A lot of ideas sound really good but don’t play out as we might theoretically expect. This recurring theme applies to many disciplines but is particularly important in finance where the direct consequence is making money (e.g. second paragraphs here and here). Today, I want to focus this consideration on the Noise Test.

The Noise Test may be implemented as part of the trading system development process. The idea is that most overfit strategies are fit to noise (see second paragraph here). In order to screen for this, change the noise and retest the strategy. If the strategy still performs well then we can be more confident it is fit to actual signal.

One system development platform offers a Noise Test that works in the following way. For any underlying price series, a user-defined percentage of opens, highs, lows, and closes are varied up to another user-defined percentage maximum. The prices are recomputed some user-defined number of times and the strategy is re-run on these simulated price series. Original backtested performance is overlaid on the simulated performance. If the strategy is fit to noise then performance will degrade.

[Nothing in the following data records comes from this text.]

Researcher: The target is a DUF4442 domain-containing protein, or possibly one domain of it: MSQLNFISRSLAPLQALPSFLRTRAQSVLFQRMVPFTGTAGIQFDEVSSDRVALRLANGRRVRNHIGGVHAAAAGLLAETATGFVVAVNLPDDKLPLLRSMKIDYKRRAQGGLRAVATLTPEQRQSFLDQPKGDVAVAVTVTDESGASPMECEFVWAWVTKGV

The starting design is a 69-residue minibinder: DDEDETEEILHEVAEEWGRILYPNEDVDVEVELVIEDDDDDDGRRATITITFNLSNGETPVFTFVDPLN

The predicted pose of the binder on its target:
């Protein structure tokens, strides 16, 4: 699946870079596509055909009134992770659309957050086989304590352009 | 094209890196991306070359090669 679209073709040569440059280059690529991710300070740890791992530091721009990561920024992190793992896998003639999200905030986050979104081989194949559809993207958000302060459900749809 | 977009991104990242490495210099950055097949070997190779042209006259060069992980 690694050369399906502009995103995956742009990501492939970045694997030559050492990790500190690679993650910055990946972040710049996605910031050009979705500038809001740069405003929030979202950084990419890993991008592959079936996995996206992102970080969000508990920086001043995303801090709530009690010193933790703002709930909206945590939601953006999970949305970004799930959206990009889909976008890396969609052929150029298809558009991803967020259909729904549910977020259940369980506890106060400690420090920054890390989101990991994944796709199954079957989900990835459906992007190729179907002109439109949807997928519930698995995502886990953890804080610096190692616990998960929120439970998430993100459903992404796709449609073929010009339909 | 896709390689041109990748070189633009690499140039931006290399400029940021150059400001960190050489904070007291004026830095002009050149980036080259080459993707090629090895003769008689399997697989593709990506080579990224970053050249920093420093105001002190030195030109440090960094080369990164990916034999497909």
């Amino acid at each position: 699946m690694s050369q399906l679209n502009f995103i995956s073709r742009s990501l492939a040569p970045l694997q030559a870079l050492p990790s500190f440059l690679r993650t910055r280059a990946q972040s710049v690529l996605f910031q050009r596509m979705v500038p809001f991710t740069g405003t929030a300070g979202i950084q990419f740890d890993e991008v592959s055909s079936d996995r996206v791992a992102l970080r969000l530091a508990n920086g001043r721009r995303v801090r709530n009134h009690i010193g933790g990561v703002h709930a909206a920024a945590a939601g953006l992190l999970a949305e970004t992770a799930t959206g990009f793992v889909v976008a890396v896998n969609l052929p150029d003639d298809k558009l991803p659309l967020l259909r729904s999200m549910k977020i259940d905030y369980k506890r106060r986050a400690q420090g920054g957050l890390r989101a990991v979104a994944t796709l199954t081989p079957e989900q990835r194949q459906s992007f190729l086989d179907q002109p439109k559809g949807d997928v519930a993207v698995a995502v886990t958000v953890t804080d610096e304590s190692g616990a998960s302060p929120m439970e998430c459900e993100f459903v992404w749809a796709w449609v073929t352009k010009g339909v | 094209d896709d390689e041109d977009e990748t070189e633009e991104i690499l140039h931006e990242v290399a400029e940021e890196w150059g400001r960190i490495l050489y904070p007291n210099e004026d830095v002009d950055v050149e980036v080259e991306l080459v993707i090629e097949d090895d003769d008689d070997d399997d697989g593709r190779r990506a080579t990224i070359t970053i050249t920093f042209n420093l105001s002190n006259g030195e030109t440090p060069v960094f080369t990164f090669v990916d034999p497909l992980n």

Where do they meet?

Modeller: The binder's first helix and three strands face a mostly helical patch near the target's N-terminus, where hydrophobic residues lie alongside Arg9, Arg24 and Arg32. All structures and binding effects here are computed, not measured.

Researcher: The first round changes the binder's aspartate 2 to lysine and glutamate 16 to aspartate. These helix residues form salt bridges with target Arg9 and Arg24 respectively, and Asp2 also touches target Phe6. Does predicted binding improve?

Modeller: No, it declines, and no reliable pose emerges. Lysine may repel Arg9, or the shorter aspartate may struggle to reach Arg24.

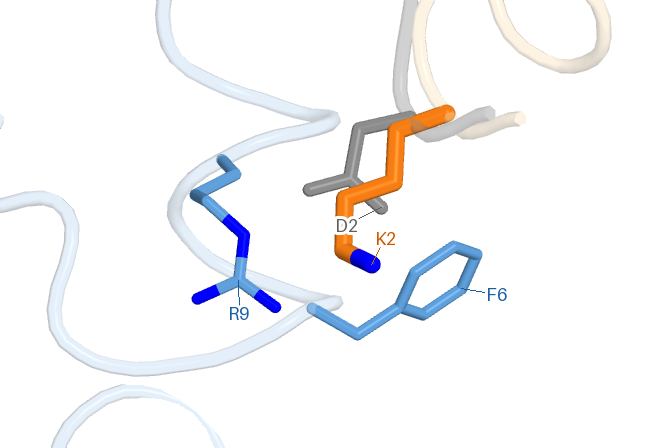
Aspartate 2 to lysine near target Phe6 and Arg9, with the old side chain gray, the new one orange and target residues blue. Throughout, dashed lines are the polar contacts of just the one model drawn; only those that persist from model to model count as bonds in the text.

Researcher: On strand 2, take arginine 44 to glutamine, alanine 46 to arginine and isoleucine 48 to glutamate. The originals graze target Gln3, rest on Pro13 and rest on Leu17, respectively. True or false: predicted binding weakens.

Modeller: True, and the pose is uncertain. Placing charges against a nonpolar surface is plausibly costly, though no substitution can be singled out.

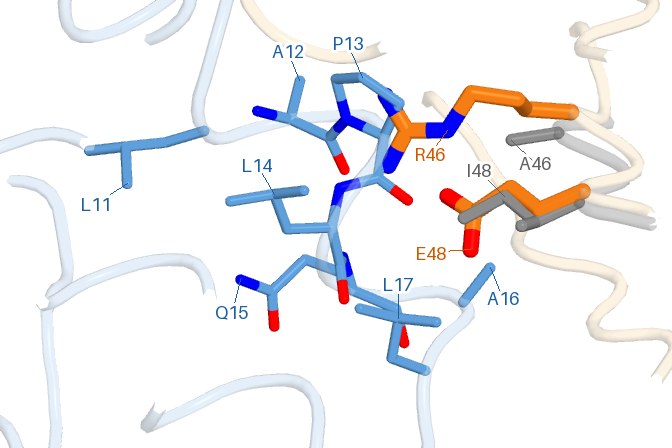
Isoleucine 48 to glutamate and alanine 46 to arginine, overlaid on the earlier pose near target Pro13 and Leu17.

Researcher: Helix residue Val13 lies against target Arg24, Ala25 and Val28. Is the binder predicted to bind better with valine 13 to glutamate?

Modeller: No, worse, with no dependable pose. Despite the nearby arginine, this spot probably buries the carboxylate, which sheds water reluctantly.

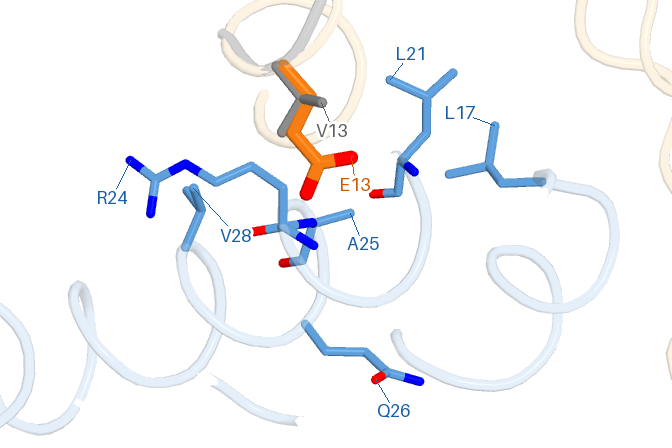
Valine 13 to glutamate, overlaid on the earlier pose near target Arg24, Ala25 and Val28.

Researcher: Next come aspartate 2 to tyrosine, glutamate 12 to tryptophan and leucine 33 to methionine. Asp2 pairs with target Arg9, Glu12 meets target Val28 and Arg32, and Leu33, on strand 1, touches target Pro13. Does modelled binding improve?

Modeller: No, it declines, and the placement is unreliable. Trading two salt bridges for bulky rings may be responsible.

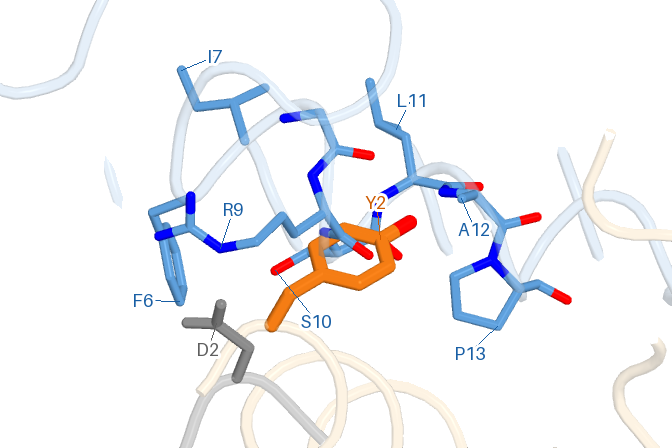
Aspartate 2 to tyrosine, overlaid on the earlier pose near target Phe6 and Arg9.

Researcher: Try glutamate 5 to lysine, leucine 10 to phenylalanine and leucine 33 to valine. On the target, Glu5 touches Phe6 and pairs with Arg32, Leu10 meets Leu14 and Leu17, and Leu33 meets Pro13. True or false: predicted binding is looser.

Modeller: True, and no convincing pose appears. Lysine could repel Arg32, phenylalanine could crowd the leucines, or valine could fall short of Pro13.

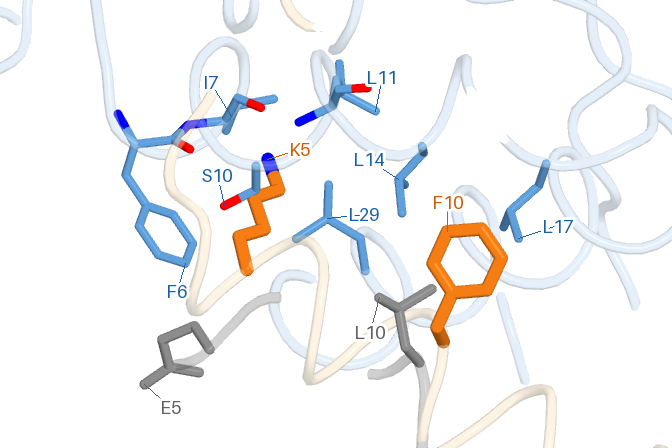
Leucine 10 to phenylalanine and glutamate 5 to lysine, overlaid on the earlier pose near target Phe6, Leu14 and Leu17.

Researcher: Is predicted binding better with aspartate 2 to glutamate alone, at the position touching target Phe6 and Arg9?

The software developers offer some examples as part of the training videos. This is supposedly a good result:

NoiseTest1(6-7-20)

Note how concentrated the simulated equity curves are around the original backtest (bold blue line). Note also how the original backtest is centered within the simulated equity curves. In theory, both bode well for future performance.

Here is another good result:

NoiseTest2(6-7-20)

The simulated curves are more spread out, which translates to less confidence the strategy is actually fit to signal rather than overfit to noise. However, the outlier with windfall profits (on top) suggests a possibility that modulating noise can actually result in significantly better performance. The developers say this is a win and therefore a good result for the Noise Test.

Statistically speaking, I challenge this for two reasons. First, we have no idea whether this strategy is profitable going forward. Second, without a larger sample size I don’t know what to think about the profitable outlier. The Noise Test may be run on 10,000 different strategies without ever seeing this again. I can never draw meaningful conclusions from pure randomness.

The developers deem this a poor result of the Noise Test:

NoiseTest3(6-7-20)

All simulated equity curves fare much worse than the original backtest, which suggests the original performance was fluke.